- Noble family: Orsini
- Spouse: Tristan, Count of Copertino
- Issue: Isabella of Clermont
- Father: Raimondo del Balzo Orsini
- Mother: Mary of Enghien

= Catherine of Taranto, Countess of Copertino =

Italian noblewoman

Catherine of Taranto (d. 1429; sometimes Caterina d'Enghien Orsini del Balzo) was the daughter of Mary of Enghien and Raimondo Orsini del Balzo di Nola and sister of Giovanni Antonio Orsini del Balzo.

Her early life was tumultuous; her father Raimondo died in 1406 (by some accounts executed). Raimondo, encouraged by Pope Innocent VII, had attempted to rebel against the king of Naples, King Ladislaus, and soon thereafter died. Caterina's mother continued to fight, and for months held Taranto against Ladislaus. However, Ladislaus prevailed, and forced Mary to marry him, by imprisoning her and her children (including Caterina) until she submitted to the marriage.

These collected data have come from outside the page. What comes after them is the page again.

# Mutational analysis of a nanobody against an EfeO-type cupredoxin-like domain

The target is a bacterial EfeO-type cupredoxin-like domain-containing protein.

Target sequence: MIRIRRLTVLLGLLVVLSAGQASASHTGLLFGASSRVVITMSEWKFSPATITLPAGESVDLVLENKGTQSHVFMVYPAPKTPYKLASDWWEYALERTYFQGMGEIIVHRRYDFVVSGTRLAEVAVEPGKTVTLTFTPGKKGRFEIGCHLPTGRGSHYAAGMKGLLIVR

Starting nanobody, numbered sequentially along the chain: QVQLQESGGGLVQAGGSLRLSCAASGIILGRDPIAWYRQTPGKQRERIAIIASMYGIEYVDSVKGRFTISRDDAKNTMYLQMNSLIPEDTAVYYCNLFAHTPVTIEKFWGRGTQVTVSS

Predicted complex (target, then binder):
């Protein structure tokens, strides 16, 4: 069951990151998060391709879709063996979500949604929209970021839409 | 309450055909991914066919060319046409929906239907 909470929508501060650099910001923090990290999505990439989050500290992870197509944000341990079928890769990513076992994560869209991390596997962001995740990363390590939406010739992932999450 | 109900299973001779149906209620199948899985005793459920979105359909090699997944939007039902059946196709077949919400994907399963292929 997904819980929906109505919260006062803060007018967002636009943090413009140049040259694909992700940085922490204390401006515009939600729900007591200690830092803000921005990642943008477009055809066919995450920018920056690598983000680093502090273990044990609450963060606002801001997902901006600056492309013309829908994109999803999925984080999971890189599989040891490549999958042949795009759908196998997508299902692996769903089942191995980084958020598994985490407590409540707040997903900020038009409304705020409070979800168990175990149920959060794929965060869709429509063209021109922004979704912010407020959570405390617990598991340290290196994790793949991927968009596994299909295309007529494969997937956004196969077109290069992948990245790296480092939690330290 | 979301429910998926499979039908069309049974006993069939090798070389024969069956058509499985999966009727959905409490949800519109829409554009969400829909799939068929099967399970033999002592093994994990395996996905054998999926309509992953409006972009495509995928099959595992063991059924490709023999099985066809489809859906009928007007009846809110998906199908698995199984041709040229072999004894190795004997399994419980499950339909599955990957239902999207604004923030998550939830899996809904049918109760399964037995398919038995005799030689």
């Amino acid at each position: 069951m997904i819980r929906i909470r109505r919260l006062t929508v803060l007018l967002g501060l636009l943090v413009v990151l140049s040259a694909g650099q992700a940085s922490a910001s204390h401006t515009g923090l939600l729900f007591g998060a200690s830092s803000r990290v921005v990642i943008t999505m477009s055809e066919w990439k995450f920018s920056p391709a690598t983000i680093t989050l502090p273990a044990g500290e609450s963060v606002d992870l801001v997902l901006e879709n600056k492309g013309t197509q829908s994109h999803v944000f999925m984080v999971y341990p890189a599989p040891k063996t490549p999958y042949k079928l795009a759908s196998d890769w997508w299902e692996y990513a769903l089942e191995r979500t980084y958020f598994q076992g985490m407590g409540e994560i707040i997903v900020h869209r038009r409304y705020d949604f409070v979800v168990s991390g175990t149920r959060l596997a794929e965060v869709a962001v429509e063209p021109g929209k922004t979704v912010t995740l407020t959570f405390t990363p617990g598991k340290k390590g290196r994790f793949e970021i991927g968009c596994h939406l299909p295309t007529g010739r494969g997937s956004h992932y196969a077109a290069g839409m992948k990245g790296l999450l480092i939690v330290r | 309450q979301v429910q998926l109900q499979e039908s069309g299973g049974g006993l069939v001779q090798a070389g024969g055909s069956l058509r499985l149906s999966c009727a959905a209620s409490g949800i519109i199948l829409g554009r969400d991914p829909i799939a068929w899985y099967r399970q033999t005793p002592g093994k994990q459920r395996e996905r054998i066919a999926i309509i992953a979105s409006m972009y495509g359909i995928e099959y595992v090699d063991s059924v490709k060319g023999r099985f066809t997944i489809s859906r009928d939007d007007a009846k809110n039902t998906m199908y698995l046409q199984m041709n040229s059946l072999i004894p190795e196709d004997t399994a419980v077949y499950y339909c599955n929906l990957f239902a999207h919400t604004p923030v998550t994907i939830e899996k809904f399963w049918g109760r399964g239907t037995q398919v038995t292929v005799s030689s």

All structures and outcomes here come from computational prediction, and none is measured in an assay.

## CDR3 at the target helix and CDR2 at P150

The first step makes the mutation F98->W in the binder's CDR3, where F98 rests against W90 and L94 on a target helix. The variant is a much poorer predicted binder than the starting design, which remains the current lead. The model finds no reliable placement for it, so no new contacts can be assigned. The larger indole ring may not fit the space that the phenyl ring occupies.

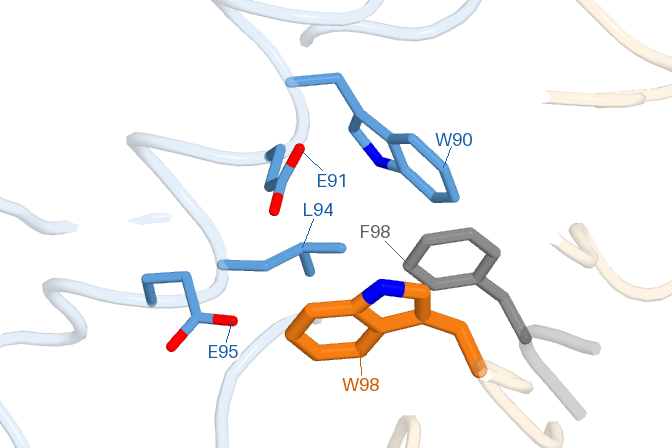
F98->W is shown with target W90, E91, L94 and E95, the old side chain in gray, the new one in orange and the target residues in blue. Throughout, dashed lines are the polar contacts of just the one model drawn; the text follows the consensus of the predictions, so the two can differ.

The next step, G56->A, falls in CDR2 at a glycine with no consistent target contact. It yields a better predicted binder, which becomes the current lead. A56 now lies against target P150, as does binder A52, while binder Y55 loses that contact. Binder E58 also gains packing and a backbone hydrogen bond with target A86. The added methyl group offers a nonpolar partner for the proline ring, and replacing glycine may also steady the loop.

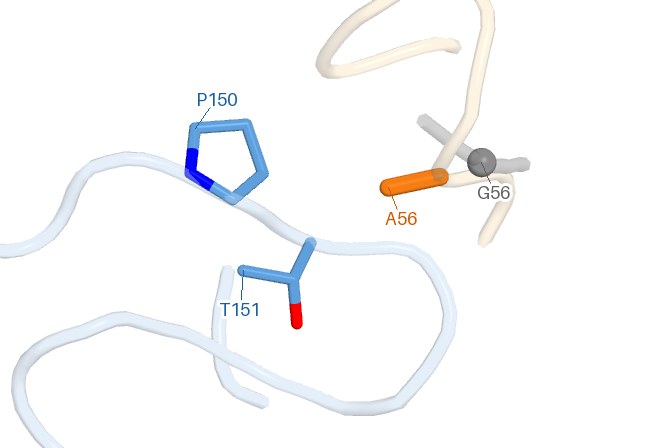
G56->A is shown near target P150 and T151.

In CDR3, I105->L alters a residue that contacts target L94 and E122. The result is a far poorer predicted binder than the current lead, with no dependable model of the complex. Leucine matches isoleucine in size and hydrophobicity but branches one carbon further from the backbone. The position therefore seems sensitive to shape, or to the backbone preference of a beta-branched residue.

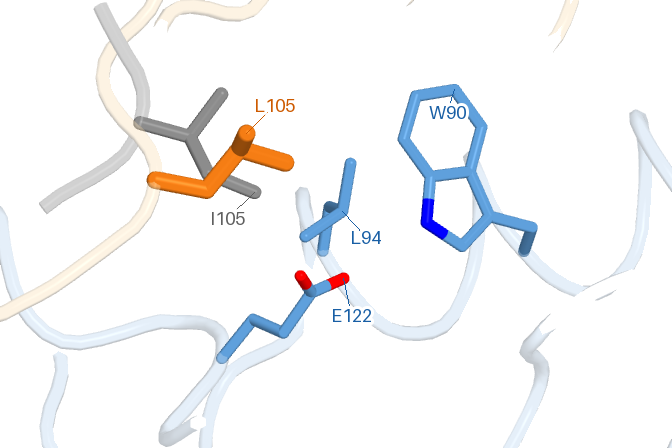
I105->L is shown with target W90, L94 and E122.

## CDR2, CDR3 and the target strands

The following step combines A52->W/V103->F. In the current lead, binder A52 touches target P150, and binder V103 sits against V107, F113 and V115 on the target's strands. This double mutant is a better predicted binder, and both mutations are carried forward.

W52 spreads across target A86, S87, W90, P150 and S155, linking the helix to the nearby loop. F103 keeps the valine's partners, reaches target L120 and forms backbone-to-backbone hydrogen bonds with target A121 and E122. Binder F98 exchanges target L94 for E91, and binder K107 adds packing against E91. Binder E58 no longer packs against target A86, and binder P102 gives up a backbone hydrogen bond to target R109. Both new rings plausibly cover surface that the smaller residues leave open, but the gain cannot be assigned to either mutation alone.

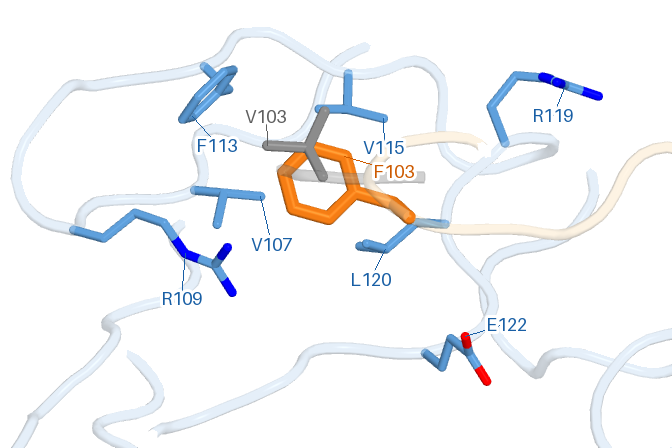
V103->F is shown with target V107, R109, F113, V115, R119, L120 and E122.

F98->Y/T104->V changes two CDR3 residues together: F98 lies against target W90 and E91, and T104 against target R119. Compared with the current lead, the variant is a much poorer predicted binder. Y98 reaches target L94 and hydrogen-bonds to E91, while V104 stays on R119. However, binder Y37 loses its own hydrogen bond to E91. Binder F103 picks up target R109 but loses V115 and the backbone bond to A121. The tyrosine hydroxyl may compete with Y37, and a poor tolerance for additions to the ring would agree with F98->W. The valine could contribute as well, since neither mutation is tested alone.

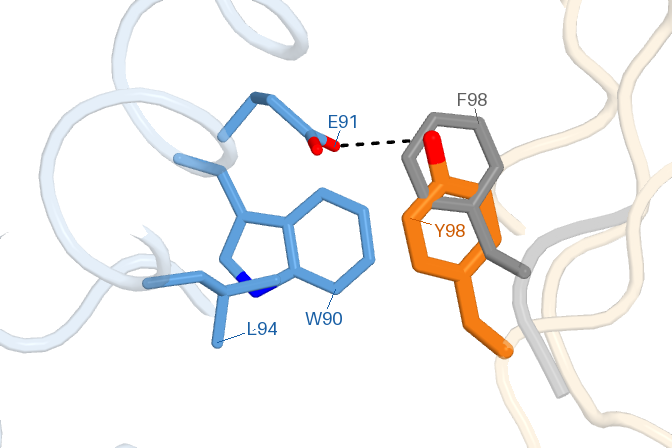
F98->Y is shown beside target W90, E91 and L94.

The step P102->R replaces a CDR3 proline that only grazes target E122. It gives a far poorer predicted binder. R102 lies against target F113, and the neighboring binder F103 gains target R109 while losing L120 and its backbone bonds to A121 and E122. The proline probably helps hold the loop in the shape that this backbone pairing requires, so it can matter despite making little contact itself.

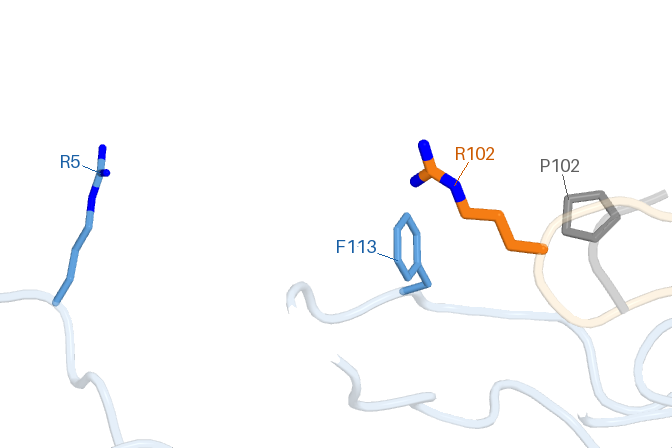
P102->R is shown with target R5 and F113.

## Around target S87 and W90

In 1415, Caterina married the knight Tristan de Clermont (1380 – c. 1432), a member of the French family of Clermont-Lodève, who became Count of Copertino as part of her dowry.

She and Tristan had two daughters:
- Isabella of Clermont (c. 1424 – 30 March 1465), who became Queen of Naples and Jerusalem by marriage to Ferdinand I of Naples, the only, albeit illegitimate, son of King Alfonso V of Aragon.
- Sancia di Chiaromonte (died 30 March 1468), Countess of Copertino and Lady of Nardò. In 1436 she married Francesco II del Balzo (1410–1482), 3rd Duke of Andria, who became Count of Copertino as part of her dowry.